### Assignment
In the data below, find each line that contains the word "loss" and copy it.

### Dataset
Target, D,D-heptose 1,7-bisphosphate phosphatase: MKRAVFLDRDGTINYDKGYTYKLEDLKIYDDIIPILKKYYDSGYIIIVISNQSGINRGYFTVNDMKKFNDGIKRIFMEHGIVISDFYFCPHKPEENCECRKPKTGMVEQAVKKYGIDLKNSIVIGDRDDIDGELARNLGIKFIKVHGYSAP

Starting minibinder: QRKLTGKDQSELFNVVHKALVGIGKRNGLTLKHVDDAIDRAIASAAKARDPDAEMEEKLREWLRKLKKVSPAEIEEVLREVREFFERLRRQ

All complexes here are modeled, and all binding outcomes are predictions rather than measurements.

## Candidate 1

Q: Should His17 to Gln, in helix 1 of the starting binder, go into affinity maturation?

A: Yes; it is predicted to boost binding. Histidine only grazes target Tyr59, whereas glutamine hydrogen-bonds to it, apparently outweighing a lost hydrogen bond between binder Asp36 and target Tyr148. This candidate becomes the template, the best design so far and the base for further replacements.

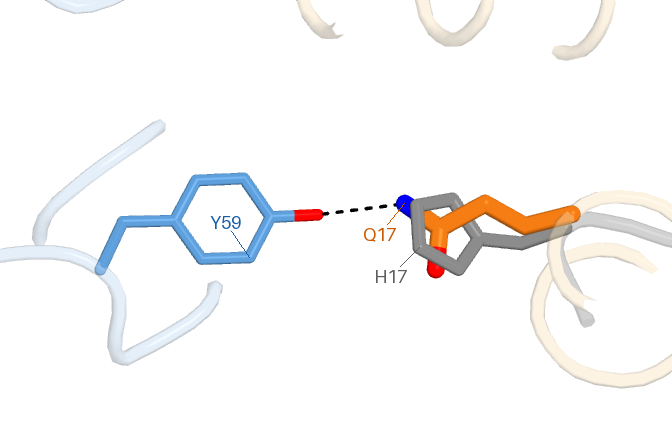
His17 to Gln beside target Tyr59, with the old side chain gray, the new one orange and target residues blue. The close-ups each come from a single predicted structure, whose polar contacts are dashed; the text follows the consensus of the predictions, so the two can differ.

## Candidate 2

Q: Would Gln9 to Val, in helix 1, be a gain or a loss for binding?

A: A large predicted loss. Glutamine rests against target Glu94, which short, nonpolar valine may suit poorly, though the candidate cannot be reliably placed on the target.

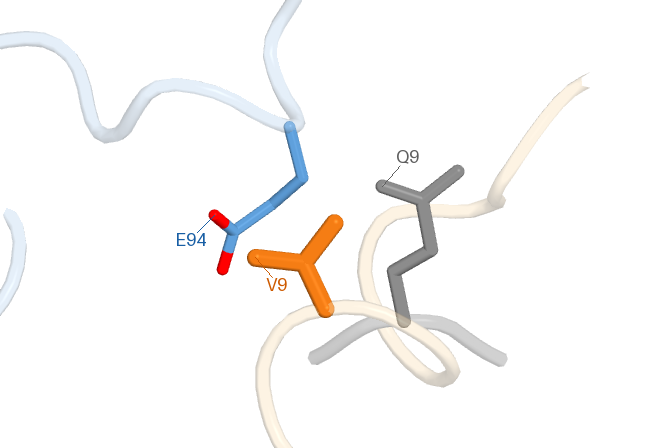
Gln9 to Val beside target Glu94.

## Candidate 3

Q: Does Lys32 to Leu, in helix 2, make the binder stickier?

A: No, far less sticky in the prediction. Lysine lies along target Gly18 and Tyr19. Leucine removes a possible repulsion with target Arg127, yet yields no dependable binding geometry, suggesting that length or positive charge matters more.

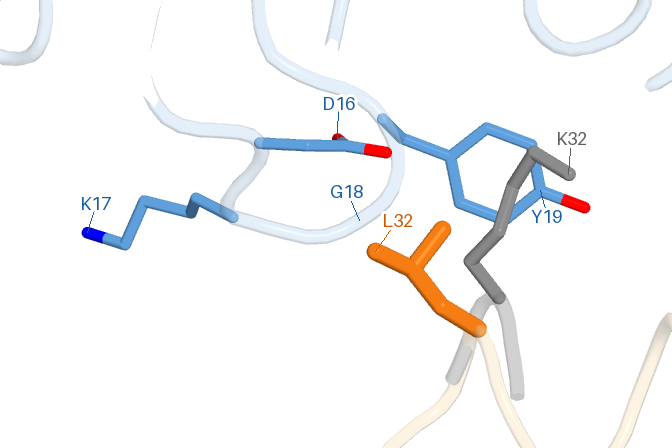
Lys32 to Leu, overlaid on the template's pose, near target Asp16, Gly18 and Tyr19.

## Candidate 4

### Final answer
Q: Would Gln9 to Val, in helix 1, be a gain or a loss for binding?
A: A large predicted loss. Glutamine rests against target Glu94, which short, nonpolar valine may suit poorly, though the candidate cannot be reliably placed on the target.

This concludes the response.